## What to do
Find every line containing the word "Repeated" in the records below; report only how many there are.

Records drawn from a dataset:
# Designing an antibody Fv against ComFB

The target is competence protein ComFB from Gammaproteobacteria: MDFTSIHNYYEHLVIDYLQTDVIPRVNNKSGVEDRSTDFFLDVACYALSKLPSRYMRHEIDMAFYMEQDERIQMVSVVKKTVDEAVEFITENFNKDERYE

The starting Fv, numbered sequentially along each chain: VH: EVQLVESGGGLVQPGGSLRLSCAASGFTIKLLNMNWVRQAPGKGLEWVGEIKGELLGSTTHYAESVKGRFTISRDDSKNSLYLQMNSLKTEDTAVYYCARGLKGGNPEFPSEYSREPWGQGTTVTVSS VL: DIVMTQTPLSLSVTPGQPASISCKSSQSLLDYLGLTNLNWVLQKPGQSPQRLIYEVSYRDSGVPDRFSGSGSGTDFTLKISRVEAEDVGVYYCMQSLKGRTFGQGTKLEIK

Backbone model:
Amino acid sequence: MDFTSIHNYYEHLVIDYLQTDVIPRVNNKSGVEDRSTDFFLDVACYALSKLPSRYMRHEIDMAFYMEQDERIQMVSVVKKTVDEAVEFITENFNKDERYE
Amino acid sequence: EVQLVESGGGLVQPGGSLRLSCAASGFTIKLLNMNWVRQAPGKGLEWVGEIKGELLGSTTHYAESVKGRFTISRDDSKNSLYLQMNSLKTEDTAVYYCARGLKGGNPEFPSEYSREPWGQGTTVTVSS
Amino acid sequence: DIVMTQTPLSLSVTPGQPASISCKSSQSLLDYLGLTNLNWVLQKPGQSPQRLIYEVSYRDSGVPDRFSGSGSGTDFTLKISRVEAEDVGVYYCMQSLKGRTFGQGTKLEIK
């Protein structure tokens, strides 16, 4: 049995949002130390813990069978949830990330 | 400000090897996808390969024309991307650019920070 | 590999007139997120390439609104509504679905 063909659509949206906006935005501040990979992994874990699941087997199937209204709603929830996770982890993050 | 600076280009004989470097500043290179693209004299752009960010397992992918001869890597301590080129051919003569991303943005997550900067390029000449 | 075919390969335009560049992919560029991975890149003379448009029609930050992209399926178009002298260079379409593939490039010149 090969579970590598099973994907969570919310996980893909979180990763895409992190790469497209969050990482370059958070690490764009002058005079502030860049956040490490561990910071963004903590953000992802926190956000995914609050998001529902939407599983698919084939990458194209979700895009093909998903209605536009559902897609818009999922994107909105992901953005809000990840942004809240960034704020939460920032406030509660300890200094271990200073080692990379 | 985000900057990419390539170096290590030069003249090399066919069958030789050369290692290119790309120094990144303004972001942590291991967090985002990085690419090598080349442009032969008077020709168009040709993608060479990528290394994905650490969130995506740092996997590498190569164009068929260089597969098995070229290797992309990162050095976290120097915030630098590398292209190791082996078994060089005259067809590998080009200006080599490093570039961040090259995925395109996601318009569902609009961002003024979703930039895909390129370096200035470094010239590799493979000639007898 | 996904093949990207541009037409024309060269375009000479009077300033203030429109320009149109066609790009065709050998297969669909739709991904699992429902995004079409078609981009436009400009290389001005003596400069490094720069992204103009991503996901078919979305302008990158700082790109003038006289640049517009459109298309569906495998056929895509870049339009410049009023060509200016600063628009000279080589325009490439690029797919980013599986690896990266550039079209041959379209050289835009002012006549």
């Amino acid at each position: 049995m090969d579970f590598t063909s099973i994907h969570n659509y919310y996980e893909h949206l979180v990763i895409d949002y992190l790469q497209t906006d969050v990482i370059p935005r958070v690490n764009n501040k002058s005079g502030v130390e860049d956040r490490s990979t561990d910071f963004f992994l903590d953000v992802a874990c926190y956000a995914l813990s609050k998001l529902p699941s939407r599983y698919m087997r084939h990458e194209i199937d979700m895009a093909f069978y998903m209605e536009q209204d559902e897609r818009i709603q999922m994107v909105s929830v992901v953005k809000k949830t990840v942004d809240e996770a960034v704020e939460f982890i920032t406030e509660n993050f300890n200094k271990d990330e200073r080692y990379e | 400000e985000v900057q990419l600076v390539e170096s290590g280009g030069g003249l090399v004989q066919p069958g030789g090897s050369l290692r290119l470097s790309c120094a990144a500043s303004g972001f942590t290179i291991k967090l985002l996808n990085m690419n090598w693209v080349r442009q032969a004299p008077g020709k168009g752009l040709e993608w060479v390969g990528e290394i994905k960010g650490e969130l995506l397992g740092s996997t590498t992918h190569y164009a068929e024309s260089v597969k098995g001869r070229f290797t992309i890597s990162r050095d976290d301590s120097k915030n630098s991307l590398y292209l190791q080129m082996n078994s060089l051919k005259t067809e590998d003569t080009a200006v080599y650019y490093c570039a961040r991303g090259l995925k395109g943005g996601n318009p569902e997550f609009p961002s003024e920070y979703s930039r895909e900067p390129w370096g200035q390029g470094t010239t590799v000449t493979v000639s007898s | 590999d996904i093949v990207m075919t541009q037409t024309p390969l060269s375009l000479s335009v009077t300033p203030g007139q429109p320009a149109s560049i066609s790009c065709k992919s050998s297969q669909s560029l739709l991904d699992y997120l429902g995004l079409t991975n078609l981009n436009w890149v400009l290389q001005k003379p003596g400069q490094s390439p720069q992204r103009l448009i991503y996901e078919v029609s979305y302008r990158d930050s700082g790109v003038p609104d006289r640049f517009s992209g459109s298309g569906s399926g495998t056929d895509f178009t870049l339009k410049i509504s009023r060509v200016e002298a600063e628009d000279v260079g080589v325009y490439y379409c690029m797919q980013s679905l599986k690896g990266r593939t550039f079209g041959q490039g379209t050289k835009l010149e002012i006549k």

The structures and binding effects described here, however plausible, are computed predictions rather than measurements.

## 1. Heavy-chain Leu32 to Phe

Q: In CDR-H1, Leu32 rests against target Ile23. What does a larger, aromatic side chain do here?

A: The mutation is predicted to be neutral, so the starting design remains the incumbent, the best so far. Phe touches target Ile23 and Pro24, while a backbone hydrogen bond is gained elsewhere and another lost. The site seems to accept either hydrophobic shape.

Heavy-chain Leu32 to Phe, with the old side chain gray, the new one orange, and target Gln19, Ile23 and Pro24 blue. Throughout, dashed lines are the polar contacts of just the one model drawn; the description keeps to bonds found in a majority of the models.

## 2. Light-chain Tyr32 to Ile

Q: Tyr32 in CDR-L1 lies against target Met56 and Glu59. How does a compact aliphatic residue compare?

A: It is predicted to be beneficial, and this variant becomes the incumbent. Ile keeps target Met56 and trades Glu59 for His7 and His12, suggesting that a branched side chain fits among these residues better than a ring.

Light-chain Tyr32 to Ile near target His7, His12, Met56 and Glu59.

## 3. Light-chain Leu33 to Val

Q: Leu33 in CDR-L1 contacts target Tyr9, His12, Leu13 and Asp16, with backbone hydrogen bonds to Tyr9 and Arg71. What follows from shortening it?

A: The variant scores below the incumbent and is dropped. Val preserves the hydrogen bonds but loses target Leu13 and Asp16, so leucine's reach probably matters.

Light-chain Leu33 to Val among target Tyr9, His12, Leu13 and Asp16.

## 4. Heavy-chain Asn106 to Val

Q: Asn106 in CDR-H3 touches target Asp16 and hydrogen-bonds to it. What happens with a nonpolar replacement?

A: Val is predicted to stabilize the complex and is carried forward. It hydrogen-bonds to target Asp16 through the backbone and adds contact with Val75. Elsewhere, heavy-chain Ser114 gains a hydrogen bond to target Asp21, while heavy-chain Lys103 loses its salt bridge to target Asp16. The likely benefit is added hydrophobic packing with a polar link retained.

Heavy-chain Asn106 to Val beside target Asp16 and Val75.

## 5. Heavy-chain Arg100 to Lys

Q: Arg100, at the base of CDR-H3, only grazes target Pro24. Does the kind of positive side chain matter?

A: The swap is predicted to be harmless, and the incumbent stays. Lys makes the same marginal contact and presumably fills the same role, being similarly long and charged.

--

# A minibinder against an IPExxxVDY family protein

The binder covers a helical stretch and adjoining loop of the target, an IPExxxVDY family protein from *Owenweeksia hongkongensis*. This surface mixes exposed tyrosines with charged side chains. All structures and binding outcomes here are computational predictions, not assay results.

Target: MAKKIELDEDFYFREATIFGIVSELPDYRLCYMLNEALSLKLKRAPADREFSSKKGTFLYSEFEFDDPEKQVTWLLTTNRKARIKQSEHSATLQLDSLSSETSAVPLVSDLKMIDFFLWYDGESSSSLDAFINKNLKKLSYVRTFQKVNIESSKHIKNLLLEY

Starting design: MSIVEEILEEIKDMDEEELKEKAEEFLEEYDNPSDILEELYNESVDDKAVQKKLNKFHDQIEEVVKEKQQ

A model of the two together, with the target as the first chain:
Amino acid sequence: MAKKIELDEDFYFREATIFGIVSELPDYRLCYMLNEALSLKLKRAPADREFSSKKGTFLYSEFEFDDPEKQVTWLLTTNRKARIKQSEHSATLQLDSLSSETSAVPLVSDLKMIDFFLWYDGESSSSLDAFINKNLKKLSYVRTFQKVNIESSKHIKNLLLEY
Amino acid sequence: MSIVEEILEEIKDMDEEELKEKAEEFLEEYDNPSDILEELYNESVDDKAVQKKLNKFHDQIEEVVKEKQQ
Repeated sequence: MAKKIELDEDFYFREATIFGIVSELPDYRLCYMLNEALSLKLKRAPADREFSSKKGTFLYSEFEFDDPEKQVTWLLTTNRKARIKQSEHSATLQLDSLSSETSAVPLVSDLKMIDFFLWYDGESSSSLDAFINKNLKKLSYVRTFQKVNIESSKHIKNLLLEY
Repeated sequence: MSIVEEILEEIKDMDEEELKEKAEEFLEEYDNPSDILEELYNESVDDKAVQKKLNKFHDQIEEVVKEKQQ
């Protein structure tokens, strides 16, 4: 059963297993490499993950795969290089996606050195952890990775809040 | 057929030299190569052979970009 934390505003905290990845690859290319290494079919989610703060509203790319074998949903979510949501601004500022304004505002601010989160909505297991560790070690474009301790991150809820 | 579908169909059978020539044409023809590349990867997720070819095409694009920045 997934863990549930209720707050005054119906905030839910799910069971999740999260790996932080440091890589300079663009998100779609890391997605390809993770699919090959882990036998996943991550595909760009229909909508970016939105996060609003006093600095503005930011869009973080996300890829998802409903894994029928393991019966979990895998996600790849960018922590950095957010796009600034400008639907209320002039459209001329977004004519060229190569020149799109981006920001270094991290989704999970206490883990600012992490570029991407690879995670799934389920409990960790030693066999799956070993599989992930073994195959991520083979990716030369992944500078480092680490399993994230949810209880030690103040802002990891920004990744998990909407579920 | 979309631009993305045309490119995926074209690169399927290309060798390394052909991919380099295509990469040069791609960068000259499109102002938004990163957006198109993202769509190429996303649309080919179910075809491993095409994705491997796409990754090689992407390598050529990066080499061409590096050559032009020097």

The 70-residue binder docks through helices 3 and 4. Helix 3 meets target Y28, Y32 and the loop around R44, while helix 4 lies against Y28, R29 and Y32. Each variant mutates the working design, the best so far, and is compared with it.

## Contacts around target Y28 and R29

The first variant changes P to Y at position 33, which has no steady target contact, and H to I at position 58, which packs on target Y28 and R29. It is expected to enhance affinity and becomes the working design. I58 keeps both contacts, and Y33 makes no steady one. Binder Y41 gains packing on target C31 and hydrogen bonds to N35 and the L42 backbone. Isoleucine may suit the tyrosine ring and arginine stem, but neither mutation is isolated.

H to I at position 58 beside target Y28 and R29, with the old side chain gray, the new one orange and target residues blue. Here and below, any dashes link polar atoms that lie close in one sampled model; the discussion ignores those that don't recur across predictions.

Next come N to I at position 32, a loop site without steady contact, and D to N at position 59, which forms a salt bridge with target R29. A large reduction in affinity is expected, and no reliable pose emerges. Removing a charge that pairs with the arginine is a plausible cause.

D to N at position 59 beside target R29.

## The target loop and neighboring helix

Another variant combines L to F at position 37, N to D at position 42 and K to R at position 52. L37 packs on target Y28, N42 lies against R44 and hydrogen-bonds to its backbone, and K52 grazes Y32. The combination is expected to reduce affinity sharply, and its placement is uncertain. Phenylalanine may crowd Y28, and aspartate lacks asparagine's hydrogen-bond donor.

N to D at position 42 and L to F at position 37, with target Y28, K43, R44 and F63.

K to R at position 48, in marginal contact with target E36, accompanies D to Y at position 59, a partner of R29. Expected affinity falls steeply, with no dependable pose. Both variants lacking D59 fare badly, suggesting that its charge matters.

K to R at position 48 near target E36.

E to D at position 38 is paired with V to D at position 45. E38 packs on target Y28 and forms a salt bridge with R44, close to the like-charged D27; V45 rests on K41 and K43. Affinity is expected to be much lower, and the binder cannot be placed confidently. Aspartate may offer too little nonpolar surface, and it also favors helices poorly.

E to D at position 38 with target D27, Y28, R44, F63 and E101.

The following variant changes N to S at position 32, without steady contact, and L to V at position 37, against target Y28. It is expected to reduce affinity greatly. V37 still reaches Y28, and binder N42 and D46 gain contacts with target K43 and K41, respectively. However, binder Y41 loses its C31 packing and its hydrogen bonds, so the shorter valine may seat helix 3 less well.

## Task answer
2